Era el encargado del puesto, Guardián de la estación de tránsito, un punto de relevo en el viaje entre una mitad de la galaxia y la otra. Allá, en el culo del universo.

¿Habrá alguien que haya honrado su mandato con tanto rigor? No lo creo. Sin embargo, las condiciones no eran tan fieles al libro como lo había sido yo. No vivía en un agradable paraje campestre, sino en un roñoso asteroide en el que apenas podía moverme sin golpear algún costado de mi jaula de metal. Afuera no tenía bosques, ni río, ni avellanos silvestres. Ni siquiera brisas otoñales, aunque tiendo a sospechar que eso último probablemente se debía a la total carencia de atmósfera. Sólo había rocas y, eso sí, un cielo estrellado hasta la saturación. Pero no acaban allí las diferencias: en mi contrato, entre otras cosas, se habían saltado la parte que garantizaba mi longevidad mientras estuviese en funciones; envejecía, allí, como cualquiera de aquí abajo. O peor, porque me aburría. Tenía mis libros, sí, pero virtuales; no es lo mismo. ¿Ocupaciones? Mi lista de tareas era más bien magra, una tríada: estar presente en cada transferencia, observar cuidadosamente, reportar cualquier hipotético fallo. Que no se producía nunca, por supuesto.

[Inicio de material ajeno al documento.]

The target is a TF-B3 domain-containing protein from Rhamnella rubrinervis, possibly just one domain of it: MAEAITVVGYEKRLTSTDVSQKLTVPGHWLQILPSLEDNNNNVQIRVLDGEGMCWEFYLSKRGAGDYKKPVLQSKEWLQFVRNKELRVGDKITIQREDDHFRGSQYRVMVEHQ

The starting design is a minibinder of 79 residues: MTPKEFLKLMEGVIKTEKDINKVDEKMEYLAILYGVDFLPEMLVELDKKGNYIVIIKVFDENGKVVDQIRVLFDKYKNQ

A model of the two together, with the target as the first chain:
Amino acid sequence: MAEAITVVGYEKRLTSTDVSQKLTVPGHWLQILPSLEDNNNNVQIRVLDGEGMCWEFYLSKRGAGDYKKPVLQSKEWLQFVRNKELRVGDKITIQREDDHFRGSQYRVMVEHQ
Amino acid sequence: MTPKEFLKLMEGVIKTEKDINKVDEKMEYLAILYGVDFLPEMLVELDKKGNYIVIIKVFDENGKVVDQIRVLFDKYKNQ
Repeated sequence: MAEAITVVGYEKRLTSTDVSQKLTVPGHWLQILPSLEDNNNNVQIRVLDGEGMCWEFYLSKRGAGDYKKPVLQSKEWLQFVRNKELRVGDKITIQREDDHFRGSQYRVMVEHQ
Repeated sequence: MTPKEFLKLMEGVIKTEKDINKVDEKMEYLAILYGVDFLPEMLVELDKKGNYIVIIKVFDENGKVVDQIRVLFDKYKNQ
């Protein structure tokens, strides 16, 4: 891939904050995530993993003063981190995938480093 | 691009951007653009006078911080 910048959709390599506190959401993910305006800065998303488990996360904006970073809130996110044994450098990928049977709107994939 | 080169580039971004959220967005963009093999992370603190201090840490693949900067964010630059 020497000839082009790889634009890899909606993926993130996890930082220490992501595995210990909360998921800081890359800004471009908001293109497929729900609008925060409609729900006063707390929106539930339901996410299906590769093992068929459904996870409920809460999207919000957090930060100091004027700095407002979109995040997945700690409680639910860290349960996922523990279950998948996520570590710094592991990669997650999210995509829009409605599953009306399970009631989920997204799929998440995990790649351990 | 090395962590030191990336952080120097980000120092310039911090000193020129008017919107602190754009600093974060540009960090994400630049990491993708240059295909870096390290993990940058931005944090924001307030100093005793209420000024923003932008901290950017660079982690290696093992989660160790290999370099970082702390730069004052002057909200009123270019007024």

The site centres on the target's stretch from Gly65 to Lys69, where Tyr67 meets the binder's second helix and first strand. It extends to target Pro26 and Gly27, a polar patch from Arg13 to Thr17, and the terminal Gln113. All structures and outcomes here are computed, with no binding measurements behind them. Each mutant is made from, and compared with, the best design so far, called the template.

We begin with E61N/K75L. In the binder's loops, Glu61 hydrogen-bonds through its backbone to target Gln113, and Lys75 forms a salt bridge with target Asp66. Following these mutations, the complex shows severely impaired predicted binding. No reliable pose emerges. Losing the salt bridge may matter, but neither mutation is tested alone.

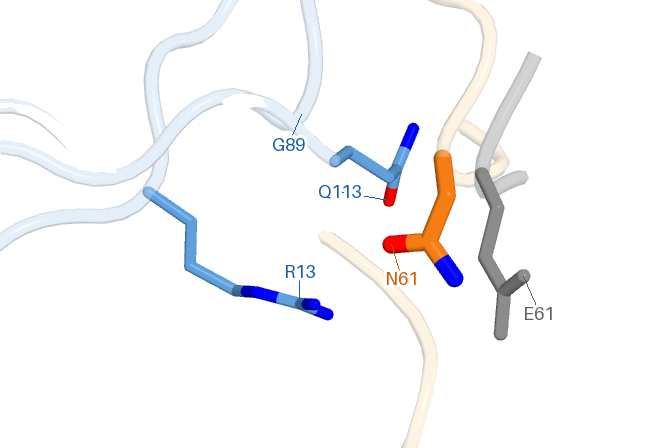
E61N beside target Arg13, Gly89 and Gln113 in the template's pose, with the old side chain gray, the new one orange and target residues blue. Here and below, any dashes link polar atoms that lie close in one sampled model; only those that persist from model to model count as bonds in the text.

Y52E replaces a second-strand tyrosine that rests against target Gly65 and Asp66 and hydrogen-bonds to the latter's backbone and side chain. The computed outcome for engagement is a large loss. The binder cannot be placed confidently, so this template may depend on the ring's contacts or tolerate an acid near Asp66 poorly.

Tampoco estaban los Hazers, aunque eso, al fin y al cabo, era un alivio. Tiemblo de sólo pensar en qué hubiese sucedido si se me hubiese muerto uno en el trayecto. ¿Dónde podría haberlo enterrado? Para mí, el viajero era apenas un amasijo informe que veía aparecer en la batea, reposar el tiempo necesario para la reconfiguración del equipo y la acumulación del pulso de energía, y desaparecer. Uno, dos, tres. ¿Cómo podía extraer la información necesaria para saber que alguno estaba muerto?

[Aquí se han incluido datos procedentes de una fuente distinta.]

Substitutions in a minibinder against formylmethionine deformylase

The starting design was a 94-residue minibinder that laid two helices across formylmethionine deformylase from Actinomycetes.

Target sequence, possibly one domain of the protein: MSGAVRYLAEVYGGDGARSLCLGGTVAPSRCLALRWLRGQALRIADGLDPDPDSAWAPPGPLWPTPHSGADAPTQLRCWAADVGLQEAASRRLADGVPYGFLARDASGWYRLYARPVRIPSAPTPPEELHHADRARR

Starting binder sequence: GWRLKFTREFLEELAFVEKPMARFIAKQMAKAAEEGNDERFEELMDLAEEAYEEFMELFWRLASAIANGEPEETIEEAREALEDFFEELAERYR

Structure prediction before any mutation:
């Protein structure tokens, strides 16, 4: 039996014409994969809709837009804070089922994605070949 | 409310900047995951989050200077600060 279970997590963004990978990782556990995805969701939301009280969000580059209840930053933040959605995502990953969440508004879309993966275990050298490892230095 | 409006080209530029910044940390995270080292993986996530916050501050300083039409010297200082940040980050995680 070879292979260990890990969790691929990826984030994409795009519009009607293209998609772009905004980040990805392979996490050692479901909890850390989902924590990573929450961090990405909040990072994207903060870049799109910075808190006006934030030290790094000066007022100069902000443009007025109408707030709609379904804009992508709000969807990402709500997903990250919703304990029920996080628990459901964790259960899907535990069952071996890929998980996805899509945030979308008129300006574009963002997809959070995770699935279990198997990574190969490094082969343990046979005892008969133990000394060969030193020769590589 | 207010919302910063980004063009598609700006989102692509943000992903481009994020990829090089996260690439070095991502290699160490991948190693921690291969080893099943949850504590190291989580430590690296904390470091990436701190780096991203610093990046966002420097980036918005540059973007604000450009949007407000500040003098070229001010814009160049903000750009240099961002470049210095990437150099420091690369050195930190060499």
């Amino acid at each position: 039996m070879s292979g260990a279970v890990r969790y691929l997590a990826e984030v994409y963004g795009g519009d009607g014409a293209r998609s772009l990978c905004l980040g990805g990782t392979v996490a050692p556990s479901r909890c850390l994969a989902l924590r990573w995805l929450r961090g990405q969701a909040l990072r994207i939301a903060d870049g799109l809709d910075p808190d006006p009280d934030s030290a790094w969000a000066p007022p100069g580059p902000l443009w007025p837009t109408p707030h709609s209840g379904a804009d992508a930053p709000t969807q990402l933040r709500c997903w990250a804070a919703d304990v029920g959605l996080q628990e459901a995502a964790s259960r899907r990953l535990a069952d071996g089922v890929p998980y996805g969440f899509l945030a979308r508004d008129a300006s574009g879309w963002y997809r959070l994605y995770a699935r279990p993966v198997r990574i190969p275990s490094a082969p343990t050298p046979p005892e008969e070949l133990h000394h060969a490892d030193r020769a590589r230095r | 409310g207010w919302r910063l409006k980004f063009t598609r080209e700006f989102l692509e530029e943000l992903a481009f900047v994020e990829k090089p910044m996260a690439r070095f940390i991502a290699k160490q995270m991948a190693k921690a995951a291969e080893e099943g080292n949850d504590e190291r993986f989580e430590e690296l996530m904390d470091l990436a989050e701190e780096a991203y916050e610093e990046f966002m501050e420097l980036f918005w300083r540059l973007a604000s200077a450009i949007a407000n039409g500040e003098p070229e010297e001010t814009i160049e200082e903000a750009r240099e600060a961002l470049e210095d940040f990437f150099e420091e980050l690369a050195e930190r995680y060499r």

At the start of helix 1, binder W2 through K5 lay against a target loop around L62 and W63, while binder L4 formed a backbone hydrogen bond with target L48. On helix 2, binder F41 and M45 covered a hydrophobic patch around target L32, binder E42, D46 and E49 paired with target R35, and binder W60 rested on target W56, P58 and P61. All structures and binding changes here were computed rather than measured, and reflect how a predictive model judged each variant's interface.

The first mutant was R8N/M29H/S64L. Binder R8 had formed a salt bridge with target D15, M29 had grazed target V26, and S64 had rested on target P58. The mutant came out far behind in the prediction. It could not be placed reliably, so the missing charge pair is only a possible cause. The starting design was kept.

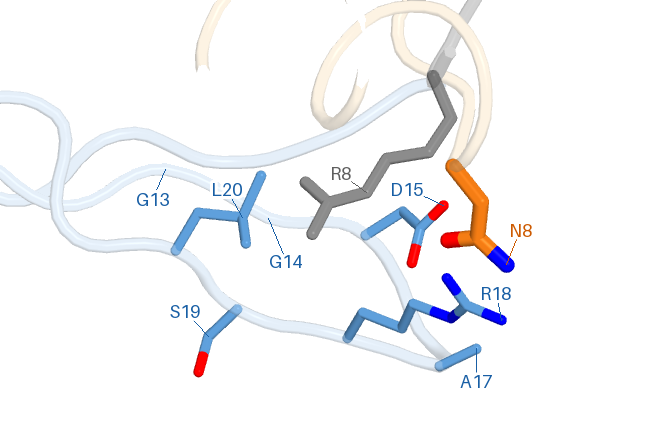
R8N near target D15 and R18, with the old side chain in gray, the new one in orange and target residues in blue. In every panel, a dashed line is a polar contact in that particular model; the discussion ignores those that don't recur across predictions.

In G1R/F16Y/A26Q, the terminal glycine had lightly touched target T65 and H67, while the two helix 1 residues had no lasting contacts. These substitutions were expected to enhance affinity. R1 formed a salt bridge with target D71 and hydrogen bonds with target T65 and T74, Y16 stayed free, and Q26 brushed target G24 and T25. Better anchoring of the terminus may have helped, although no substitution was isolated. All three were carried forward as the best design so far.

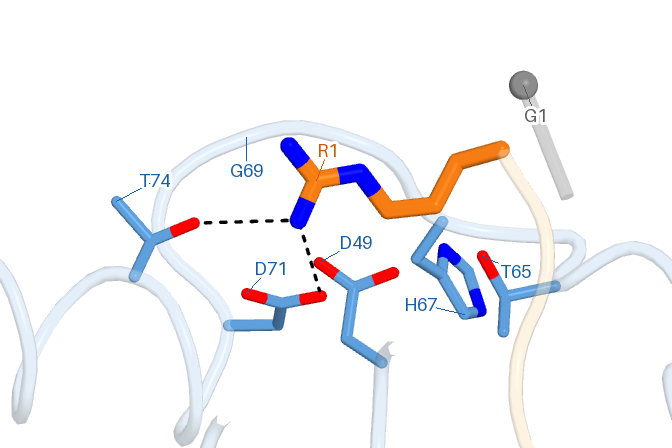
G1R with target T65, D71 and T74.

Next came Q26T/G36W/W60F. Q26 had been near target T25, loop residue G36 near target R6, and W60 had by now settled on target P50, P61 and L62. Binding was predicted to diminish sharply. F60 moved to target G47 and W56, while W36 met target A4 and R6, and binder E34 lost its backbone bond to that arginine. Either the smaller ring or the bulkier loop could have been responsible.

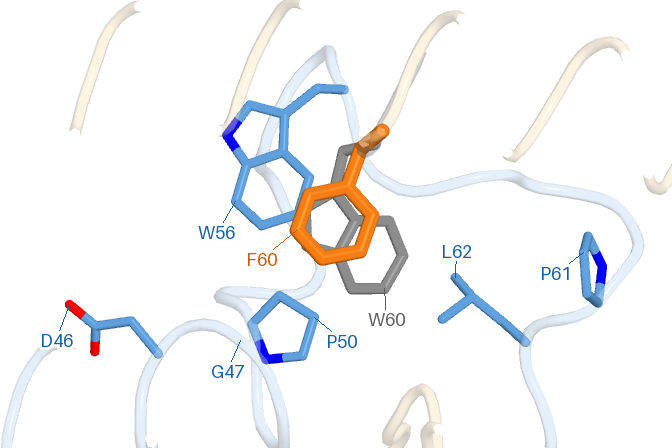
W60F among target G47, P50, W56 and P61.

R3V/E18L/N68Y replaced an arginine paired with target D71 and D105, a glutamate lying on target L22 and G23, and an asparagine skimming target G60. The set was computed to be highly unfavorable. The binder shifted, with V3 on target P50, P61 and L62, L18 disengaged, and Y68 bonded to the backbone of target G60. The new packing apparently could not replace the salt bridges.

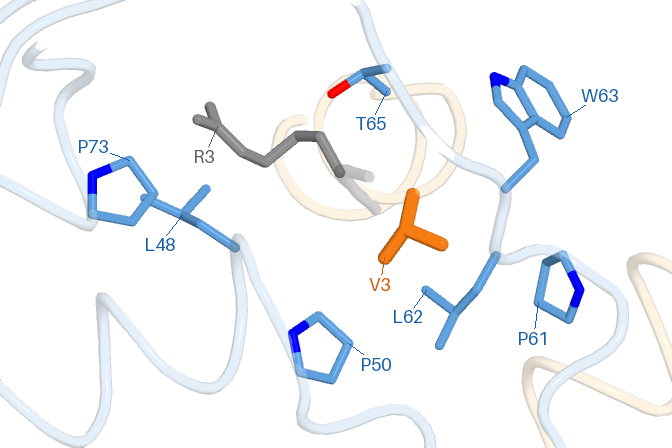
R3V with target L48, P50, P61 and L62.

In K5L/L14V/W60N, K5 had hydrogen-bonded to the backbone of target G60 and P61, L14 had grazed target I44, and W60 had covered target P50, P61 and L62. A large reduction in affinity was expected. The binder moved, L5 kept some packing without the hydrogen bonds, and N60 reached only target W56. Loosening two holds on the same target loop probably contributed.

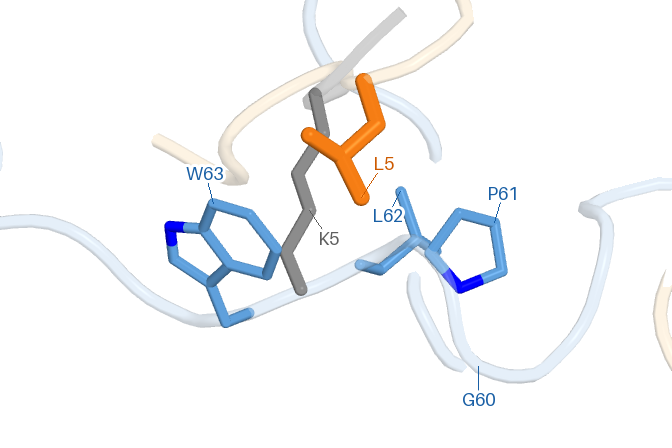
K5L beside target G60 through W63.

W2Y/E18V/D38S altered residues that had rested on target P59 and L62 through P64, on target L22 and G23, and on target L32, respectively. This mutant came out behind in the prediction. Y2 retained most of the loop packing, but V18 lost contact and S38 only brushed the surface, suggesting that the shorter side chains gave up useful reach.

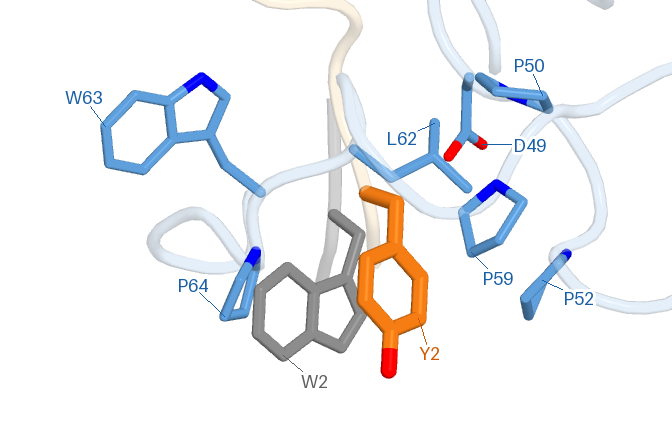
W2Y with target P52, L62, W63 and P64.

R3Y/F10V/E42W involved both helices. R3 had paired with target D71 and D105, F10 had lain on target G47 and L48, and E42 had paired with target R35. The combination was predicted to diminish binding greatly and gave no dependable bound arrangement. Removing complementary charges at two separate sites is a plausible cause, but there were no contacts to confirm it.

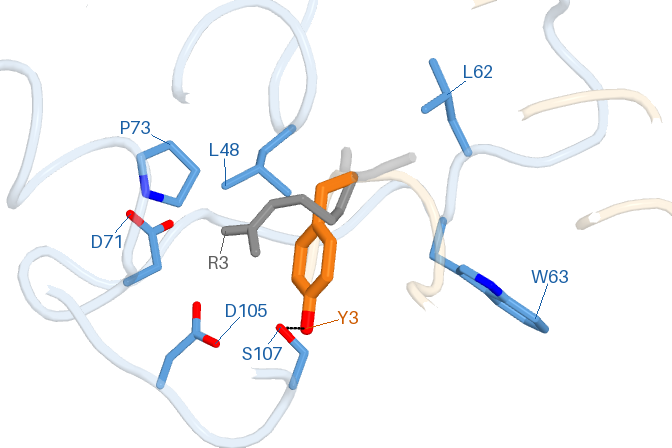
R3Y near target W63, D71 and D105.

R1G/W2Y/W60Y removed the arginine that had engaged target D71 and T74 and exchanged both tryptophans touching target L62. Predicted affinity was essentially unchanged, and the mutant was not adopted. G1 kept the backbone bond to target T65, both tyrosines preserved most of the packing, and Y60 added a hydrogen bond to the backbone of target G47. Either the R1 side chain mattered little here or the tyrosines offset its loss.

Nada, entonces, de amenas charlas con mis pasajeros, estimulantes partidas de ajedrez ni amistades al paso. Nada. Hasta ese día, sólo había visto el reglamentario minuto y medio (1,67 minutos, exactamente, entre que llegan y se van) de parco e inexpresivo compactado de reposta de varios diplomáticos, ejecutivos de alto vuelo y alguno que otro desconocido. Tipos que ni me van ni me vienen, pero no cualquier tipo. El Viaje es caro.

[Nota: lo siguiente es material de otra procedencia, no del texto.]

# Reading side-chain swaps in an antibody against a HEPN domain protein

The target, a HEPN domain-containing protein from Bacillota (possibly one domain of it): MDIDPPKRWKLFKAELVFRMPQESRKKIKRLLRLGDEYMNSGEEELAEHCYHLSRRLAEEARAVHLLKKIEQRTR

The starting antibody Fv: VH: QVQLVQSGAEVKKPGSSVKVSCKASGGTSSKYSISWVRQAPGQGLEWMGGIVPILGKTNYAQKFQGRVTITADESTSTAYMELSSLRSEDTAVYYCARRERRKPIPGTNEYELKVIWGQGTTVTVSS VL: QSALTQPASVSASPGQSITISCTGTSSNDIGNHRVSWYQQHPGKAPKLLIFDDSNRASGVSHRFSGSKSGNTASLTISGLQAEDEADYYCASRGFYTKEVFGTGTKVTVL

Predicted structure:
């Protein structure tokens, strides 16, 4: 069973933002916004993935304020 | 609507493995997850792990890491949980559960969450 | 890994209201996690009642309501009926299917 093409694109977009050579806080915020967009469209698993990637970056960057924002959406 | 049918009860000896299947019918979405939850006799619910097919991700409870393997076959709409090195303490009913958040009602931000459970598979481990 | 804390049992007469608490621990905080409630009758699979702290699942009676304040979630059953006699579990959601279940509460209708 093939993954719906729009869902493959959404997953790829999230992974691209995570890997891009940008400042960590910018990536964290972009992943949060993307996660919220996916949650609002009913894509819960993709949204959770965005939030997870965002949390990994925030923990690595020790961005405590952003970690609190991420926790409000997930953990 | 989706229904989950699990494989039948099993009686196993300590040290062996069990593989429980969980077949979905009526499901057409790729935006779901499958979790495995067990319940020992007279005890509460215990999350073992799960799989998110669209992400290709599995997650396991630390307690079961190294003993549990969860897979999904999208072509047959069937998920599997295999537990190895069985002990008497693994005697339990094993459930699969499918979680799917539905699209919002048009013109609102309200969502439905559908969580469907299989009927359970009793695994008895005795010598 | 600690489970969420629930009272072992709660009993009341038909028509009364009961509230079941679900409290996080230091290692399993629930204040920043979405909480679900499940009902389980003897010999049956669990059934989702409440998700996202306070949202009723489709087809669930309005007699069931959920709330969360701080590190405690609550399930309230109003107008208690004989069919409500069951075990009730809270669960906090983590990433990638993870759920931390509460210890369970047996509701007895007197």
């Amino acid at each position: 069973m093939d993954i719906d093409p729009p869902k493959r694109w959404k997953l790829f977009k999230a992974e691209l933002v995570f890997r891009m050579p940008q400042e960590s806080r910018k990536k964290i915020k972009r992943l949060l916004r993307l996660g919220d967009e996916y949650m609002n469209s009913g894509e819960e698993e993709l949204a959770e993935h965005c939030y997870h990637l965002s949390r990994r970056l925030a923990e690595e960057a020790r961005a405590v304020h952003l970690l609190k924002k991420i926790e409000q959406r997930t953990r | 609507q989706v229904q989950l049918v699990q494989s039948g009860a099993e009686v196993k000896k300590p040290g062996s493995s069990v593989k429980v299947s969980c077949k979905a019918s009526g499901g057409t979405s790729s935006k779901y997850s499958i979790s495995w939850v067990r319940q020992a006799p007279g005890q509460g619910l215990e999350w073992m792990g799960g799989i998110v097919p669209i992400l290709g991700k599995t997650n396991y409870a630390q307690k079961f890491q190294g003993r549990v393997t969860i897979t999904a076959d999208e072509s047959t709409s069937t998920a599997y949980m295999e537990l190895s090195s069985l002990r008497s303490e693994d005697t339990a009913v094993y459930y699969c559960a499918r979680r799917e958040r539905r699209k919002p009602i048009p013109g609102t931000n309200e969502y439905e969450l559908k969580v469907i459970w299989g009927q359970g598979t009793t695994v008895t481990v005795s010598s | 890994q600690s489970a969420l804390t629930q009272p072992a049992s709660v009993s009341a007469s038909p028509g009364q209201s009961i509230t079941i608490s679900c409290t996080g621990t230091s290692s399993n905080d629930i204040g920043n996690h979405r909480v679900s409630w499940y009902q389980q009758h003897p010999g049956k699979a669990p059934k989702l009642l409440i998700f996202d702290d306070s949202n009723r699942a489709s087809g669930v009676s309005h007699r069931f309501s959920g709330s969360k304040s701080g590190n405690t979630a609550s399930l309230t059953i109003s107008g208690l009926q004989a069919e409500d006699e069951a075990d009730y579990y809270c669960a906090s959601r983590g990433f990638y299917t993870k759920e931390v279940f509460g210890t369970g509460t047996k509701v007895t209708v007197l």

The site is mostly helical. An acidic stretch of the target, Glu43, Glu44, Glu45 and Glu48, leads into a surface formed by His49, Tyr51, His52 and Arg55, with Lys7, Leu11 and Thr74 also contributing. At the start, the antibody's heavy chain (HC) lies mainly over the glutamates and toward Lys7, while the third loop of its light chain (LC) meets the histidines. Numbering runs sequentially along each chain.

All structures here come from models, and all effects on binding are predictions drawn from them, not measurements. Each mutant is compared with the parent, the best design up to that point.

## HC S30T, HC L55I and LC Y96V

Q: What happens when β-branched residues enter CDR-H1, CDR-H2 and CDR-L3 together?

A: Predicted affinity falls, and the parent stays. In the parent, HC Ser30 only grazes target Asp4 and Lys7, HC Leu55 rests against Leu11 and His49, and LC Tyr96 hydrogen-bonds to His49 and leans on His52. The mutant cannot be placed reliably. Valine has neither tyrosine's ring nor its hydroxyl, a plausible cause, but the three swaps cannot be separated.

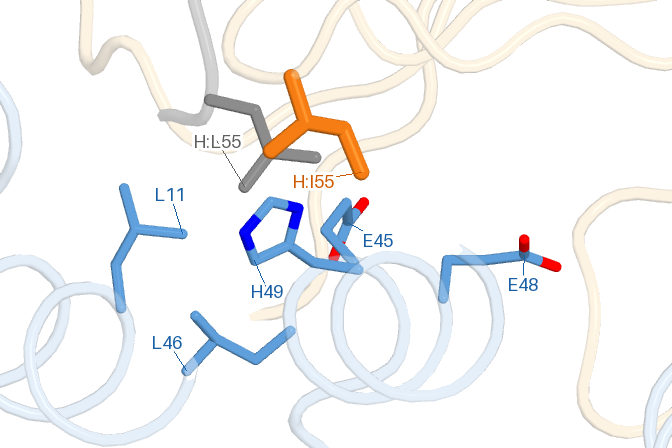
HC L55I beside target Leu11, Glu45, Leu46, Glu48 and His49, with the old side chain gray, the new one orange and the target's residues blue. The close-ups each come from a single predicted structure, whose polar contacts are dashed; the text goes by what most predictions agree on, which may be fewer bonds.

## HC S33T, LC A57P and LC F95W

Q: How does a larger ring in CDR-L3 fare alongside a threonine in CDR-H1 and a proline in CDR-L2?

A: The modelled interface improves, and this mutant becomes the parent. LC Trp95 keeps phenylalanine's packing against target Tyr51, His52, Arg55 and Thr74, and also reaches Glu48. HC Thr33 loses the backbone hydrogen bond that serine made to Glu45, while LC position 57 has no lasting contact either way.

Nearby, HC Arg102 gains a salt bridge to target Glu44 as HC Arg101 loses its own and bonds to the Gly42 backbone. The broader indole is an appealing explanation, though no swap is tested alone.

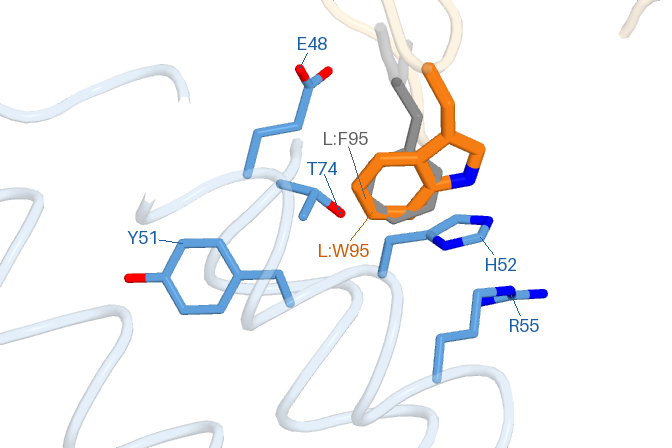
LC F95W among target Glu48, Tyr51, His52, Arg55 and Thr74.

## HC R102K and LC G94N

Tenía tiempo en abundancia para pensar, ya que no había muchas otras cosas que pudiese hacer; había agotado el stock largo tiempo atrás. Era una estación de bajo nivel, puramente de paso, alejada de cualquier posible destino terminal. Las de esa clase no están equipadas con descompresores; nadie puede enviar a la estación nada útil por la red, nada se puede enviar desde allí. Yo mismo, para hacerme cargo de mi puesto, había llegado en una nave convencional y así debería irme. Los viajeros simplemente pasan a través. Empacados.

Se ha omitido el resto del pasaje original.